# Problem description
Only one stretch of the data is wanted: the line containing "Both swaps fall", the line containing "## Mutant 2: L55D and R64T", and every line between them, copied exactly.

# Source records
================

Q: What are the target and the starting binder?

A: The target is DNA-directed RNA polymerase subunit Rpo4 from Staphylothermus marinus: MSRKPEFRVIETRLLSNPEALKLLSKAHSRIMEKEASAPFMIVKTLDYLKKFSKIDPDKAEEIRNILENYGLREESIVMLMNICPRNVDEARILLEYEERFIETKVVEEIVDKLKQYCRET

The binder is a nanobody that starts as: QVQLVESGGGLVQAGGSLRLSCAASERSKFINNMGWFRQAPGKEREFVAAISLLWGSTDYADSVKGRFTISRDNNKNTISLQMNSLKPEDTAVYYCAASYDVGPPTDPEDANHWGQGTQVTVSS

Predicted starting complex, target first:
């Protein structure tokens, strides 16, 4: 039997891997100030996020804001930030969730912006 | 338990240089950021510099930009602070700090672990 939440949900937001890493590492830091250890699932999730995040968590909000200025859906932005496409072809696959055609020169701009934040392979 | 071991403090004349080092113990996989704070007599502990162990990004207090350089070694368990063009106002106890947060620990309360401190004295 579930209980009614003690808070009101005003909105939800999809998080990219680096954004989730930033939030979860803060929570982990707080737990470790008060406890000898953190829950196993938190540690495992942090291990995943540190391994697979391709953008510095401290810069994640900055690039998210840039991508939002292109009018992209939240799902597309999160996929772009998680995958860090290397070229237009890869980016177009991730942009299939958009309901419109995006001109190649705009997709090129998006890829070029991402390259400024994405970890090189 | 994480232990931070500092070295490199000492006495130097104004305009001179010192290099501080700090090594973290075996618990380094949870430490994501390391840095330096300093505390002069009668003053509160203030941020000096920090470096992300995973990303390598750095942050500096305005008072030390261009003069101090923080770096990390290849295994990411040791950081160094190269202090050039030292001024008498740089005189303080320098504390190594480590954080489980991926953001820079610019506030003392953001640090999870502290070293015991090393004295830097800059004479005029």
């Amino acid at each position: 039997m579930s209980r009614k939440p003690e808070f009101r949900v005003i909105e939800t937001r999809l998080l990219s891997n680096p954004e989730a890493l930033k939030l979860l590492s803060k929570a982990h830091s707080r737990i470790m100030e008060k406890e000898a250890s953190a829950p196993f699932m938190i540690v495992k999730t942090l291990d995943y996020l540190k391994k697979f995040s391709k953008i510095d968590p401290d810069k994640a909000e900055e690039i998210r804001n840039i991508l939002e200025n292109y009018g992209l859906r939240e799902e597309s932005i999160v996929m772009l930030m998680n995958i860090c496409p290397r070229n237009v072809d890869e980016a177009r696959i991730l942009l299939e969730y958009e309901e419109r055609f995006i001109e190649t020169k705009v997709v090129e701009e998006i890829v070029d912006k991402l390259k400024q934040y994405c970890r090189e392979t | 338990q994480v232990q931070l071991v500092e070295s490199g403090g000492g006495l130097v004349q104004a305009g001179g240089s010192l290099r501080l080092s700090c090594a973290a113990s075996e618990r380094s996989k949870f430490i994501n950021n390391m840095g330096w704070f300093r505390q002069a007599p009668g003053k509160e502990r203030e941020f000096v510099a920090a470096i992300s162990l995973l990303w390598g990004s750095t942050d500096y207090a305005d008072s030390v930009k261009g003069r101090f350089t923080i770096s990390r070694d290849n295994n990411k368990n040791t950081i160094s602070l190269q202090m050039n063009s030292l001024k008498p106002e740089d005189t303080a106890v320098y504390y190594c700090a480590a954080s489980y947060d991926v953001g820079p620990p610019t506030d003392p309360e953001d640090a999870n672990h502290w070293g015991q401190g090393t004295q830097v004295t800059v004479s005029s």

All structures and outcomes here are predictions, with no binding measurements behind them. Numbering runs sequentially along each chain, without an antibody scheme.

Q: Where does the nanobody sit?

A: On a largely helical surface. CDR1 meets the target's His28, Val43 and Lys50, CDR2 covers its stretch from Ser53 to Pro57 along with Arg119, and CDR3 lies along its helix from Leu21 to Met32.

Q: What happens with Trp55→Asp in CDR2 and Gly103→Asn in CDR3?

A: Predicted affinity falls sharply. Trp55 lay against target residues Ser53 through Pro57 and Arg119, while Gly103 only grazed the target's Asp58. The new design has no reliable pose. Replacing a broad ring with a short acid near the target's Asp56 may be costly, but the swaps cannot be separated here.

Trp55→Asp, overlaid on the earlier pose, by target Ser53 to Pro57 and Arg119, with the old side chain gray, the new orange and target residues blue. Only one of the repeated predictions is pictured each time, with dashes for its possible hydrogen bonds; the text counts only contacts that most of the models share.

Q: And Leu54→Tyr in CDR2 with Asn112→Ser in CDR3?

================

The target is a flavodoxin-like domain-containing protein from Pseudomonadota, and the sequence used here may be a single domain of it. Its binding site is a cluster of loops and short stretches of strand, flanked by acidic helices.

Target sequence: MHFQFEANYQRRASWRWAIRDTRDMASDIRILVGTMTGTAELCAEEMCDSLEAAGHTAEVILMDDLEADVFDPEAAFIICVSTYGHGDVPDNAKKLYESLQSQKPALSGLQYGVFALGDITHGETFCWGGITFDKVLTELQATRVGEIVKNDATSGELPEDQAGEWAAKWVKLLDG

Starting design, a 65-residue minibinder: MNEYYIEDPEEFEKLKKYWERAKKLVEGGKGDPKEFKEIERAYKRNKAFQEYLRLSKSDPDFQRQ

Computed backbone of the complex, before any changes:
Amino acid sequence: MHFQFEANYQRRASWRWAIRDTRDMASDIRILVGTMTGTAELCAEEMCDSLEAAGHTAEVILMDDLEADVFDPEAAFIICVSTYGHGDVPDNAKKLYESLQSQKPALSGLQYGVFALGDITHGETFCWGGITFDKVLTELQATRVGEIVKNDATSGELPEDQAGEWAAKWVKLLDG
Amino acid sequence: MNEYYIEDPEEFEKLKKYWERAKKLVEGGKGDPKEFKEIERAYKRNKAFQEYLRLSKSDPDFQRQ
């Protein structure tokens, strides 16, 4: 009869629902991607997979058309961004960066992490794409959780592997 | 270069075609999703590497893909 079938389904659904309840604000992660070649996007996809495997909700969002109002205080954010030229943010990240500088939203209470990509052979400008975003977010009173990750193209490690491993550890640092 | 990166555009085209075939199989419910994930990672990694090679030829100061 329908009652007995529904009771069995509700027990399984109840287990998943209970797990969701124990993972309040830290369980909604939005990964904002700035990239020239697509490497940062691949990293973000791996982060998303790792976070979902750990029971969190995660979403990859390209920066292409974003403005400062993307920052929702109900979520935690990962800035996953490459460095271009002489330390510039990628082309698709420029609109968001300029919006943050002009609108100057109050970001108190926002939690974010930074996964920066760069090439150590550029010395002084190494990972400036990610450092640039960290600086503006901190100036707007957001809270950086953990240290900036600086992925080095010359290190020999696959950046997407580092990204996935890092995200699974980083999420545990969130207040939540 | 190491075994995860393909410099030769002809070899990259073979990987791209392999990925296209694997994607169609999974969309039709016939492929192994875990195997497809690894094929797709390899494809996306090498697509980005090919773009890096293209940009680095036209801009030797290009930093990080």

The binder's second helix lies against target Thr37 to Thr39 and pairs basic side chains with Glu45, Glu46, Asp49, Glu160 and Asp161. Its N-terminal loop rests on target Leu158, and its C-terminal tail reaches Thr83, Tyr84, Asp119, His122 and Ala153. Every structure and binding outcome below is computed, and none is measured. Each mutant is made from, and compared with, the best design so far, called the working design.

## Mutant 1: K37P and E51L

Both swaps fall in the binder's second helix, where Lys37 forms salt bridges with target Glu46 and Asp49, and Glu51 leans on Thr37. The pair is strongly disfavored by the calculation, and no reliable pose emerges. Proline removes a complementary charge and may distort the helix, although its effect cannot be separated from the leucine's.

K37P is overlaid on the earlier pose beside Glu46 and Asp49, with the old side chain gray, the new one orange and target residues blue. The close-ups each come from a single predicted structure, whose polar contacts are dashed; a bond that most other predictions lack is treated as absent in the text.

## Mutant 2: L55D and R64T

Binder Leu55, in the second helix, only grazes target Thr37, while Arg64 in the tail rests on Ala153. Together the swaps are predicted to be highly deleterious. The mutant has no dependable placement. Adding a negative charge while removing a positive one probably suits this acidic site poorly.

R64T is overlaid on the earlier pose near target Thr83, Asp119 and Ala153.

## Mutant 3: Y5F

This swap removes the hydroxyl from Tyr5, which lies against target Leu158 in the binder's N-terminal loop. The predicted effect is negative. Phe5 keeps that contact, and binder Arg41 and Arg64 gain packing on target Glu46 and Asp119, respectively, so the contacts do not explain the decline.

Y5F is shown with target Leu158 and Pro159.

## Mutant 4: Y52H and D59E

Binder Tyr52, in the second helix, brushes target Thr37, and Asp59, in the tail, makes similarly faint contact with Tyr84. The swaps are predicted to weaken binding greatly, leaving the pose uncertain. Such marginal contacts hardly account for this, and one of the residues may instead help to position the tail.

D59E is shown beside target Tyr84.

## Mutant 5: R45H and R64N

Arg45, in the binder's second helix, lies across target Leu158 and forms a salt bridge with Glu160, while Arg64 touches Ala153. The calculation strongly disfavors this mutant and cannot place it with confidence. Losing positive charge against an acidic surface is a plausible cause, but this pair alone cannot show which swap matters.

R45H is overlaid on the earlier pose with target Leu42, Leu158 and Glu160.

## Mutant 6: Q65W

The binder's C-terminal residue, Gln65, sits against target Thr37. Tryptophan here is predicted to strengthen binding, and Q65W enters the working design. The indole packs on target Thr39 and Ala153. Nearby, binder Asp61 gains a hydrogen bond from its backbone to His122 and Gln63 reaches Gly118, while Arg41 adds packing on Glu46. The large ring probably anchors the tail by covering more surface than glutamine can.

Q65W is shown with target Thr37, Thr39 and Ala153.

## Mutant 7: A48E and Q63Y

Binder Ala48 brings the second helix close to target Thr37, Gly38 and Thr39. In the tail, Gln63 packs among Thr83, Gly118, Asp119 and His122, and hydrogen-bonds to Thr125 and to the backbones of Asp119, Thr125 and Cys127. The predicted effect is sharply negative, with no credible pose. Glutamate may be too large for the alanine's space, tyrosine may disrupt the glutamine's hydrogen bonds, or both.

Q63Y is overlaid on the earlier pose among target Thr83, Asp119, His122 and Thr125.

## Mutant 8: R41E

================

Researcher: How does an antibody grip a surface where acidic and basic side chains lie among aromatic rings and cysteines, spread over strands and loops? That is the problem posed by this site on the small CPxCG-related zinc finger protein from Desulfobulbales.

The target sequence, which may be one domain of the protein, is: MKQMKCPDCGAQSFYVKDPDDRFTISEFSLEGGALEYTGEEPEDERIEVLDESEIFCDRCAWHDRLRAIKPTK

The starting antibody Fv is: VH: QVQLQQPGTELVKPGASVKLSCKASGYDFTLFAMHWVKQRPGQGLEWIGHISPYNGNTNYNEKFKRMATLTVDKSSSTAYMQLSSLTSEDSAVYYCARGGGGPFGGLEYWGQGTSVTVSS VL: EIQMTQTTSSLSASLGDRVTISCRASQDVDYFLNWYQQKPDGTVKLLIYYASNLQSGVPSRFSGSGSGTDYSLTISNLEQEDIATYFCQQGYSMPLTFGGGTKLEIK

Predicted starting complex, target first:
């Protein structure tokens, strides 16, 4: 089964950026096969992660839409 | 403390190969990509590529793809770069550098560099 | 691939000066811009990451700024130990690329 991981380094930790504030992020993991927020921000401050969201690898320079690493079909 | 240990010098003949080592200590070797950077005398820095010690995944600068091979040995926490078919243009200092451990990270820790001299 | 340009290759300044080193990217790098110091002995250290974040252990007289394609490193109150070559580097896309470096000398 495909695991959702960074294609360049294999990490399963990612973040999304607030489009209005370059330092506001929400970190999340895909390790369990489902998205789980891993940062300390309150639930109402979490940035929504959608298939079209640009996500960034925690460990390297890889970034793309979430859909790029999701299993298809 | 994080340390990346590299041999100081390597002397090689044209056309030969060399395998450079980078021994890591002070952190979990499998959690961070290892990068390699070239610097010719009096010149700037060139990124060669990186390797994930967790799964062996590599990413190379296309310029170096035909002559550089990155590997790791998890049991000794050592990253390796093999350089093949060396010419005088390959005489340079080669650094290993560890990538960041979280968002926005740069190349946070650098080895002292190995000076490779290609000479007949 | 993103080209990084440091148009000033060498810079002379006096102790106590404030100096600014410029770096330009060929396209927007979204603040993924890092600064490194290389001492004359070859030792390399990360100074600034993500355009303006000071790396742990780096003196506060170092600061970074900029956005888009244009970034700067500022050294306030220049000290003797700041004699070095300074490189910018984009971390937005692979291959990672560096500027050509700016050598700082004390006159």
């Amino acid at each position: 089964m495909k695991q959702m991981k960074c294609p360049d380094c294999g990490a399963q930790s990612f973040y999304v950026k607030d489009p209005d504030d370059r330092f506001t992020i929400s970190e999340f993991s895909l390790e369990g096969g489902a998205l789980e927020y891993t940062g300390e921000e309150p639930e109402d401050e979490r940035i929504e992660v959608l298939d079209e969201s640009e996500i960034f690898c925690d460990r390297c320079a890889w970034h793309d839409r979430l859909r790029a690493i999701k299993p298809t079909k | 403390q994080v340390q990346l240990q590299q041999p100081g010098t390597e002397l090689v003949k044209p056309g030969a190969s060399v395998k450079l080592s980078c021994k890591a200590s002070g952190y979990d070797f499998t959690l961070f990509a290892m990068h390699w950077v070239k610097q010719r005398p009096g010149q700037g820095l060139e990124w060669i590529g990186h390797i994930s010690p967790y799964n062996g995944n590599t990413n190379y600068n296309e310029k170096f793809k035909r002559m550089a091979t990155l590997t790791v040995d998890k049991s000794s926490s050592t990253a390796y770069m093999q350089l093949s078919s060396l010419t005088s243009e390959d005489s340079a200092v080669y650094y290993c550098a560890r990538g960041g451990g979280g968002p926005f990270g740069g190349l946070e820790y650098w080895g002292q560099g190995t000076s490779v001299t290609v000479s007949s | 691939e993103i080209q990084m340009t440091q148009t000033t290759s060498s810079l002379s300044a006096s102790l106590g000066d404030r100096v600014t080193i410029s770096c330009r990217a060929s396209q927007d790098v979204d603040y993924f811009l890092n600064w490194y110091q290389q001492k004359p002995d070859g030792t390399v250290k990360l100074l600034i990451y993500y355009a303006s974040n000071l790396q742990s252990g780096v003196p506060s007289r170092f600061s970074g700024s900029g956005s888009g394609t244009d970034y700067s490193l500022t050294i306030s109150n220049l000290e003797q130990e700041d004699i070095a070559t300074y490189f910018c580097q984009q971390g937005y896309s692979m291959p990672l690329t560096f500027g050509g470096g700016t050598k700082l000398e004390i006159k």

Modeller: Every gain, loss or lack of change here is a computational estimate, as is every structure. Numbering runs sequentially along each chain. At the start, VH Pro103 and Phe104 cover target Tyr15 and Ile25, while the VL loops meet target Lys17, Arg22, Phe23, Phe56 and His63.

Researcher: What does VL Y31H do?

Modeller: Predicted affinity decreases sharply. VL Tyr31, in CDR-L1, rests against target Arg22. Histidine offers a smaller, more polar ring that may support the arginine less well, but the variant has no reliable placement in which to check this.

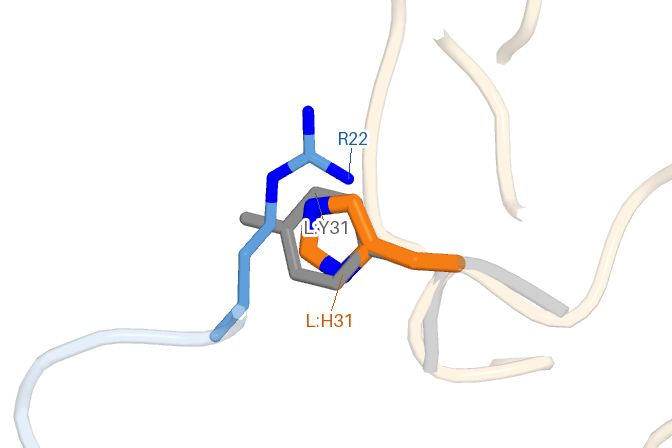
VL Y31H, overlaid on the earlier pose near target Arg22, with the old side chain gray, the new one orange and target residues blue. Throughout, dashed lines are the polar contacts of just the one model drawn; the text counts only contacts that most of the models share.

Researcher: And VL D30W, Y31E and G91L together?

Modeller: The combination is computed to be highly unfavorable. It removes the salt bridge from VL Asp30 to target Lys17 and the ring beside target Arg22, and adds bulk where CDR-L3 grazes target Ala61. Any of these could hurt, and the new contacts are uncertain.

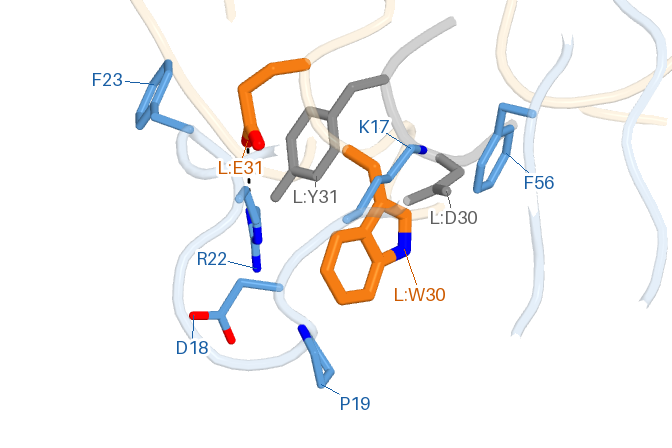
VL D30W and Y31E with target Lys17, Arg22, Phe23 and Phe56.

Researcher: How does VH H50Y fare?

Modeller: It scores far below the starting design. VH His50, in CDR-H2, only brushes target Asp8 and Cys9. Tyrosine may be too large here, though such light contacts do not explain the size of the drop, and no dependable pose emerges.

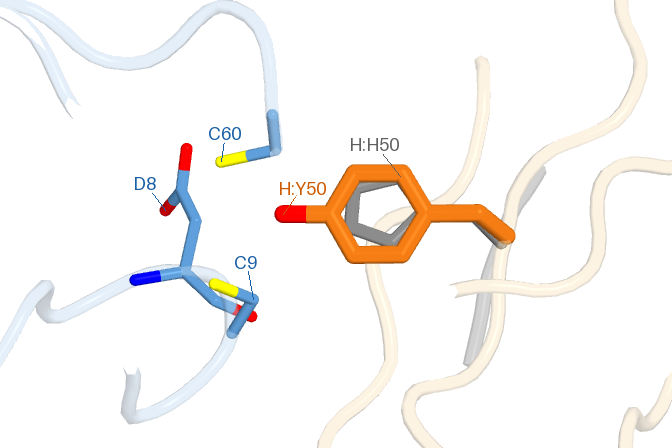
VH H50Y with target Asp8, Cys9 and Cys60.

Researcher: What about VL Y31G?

================

# Task output
Both swaps fall in the binder's second helix, where Lys37 forms salt bridges with target Glu46 and Asp49, and Glu51 leans on Thr37. The pair is strongly disfavored by the calculation, and no reliable pose emerges. Proline removes a complementary charge and may distort the helix, although its effect cannot be separated from the leucine's.

K37P is overlaid on the earlier pose beside Glu46 and Asp49, with the old side chain gray, the new one orange and target residues blue. The close-ups each come from a single predicted structure, whose polar contacts are dashed; a bond that most other predictions lack is treated as absent in the text.

## Mutant 2: L55D and R64T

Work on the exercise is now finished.